Seketika kebangganku runtuh. AKU MATI BERSAMA KESOMBONGANKU. Bukan masalah selera bacaan adalah hak setiap manusia, dan aku tidak harus setuju dengan selera kalian, begitu juga kalian tidak harus setuju dengan seleraku. Bukan itu. Pak Ino, lagi-lagi secara tidak langsung, mengatakan bahwa masih banyak hal-hal di luar sana yang tidak aku ketahui, tidak aku kuasai. Hasil akhirnya, kita tidak harus menjadi pintar, tapi menjadi manusia pembelajar, sepanjang hayat. Orang yang sudah merasa cukup, akan berhenti belajar. Itu sebenarnya yang membuat orang mati. Dan… aku merasa baru bisa me-review dan mengevaluasi diriku sendiri, justru saat Pak Ino sudah tiada. Mungkin aku terlambat, mungkin juga tidak.

Selamat jalan guruku, selamat jalan Pak Christophorus Daniel Ino Yuwono. Perjalanan belum berakhir ketika kau tiada. Dan memang sebenarnya kau tidak benar-benar tiada, karena semangatmu belajar dan mengajar selalu ada di hatiku, di hati kami, para muridmu.
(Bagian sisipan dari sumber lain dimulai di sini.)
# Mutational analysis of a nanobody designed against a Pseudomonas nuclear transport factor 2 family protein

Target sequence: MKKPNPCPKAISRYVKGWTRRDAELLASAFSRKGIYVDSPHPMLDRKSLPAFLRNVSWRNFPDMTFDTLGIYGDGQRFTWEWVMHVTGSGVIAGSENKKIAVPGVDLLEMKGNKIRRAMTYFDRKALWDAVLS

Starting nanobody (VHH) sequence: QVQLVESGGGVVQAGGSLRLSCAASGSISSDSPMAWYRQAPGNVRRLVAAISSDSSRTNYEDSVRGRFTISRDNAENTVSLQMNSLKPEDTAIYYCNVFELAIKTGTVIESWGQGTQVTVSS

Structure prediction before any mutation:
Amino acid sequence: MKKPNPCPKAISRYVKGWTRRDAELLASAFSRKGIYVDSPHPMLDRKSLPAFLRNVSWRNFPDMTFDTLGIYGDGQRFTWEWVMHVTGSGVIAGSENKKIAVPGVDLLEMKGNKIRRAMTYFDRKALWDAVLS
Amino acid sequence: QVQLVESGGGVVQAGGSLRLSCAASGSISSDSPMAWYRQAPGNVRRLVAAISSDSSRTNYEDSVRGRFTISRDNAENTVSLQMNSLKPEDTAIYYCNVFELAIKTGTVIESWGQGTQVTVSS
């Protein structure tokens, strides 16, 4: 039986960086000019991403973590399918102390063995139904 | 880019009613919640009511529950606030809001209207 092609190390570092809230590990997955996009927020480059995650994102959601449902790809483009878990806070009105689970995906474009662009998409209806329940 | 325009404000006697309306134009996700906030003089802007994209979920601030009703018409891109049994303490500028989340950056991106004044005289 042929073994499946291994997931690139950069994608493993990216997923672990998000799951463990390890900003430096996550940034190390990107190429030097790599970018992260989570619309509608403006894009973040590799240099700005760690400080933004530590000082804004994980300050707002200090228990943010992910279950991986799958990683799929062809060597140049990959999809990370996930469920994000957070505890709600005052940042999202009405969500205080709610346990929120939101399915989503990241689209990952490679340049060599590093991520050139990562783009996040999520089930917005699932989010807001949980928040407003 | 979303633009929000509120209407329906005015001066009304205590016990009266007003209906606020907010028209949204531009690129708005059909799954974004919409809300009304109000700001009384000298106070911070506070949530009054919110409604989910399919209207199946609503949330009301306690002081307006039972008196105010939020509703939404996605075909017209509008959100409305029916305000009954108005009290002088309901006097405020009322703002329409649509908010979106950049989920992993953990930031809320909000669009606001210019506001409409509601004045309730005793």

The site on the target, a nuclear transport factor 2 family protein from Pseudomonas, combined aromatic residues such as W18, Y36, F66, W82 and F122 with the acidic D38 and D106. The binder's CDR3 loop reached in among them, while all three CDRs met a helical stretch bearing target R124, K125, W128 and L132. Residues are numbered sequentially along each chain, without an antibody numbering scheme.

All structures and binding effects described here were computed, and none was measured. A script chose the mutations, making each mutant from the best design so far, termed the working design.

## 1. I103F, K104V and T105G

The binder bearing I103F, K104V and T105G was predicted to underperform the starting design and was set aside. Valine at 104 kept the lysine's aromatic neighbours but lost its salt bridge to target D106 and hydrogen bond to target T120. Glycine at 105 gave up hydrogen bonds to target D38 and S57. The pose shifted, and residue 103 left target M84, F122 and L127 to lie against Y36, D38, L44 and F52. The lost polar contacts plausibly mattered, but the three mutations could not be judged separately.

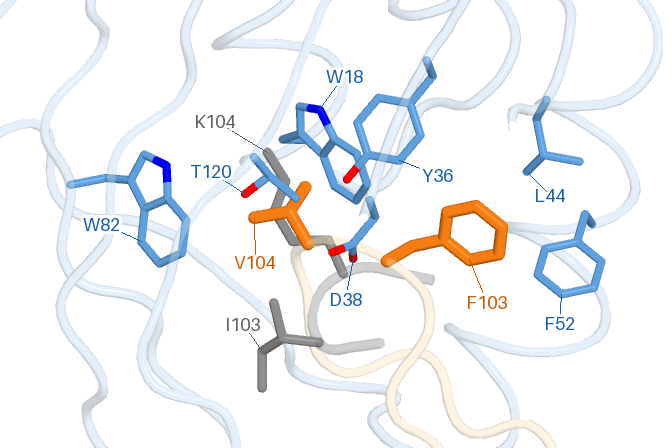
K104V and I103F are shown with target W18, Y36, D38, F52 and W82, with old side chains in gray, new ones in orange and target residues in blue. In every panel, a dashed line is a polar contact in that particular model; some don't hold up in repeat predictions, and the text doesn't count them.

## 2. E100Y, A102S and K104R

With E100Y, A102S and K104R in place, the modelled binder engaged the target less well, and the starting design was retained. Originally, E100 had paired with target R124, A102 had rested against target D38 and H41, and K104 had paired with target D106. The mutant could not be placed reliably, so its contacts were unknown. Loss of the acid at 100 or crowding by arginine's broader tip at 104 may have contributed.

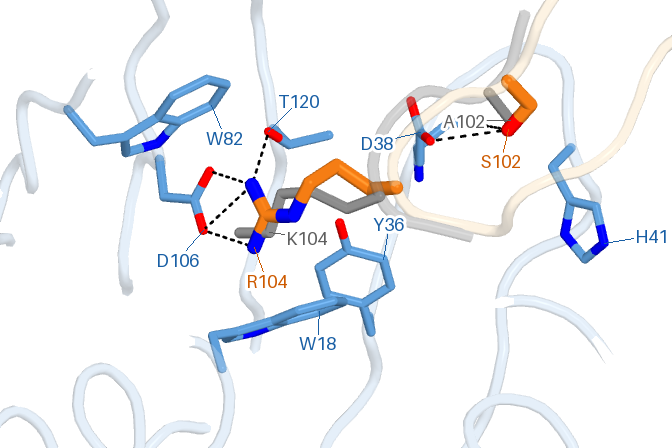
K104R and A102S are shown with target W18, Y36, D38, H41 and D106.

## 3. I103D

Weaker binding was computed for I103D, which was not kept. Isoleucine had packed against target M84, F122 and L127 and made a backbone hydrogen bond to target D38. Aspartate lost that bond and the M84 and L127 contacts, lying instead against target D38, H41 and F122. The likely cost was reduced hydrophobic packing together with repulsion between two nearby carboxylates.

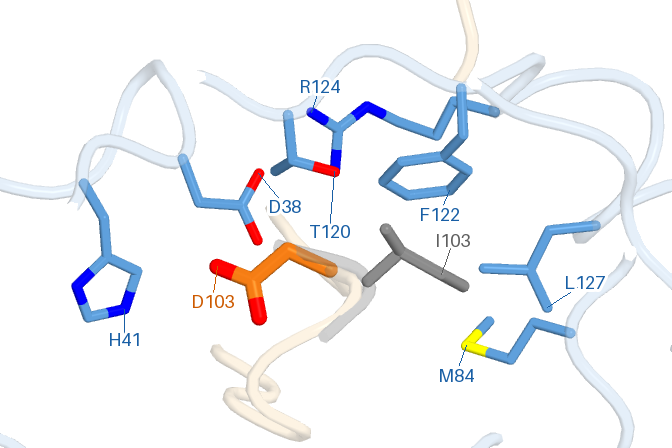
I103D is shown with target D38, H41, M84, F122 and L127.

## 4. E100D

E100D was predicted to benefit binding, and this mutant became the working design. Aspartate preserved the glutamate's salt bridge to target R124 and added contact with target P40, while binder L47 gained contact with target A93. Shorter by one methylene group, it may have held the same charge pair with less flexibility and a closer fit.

ps: sumber foto dari blog Pak Bukik disini dan disini

7 comments:

  1. Barusan aku juga kepikiran mau nulis yang berkaitan dengan Pak Ino. tapi akhirnya terpana baca wasiat terakhirnya di Blog Mas Bukik

    Oh iya di foto itu disebelah Pak Ino kalao gak salah Dik Pendi ya(Prof Dr Fendi Suhariadi)

    ReplyDelete
    Replies
    1. sampeyan kok berani2nya manggil "dik Pendi" mas? :p
      iya, itu Prof. Fendy, mas. Kok kenal? Gaulnya kebangetan deh. Apa pernah diajar beliau dulu di MM?

      Delete
  2. wah luar biasa dosen yang satu ini.. saya sudah blogwalking dan baca banyak sekali tentang beliau.. Luar biasa.. bersyukur dirimu bisa di ajar orang sekaliber dia... semoga suatu hari dirimu bisa menyelesaikan membaca buku karya Paulo Coelho... saya suka sekali novel karya dia.. koleksi lengkap... yag terbaru Aleph...

    ReplyDelete
    Replies
    1. iya, saya bersyukur. amiiinn :)
      Brida doang yang udah aku baca mas. Pada dasarnya memang gak suka novel yang berat2 sih ya :( *selera*

      Delete
  3. Duhh terharu bacanya. Selamat datang Pak Ino...

    Di setiap kampus memang selalu ada ya dosen yang bikin takut kalau diuji beliau, hehehe. Termasuk bikin takut sama dosen kalau dibimbing sama dosen yang sangat detail dan teliti. Hehehe.

    ReplyDelete
    Replies
    1. yak betul, Pak Ino adalah dosen killer :) Bisa dijelaskan maksud "selamat datang"nya itu apa mas?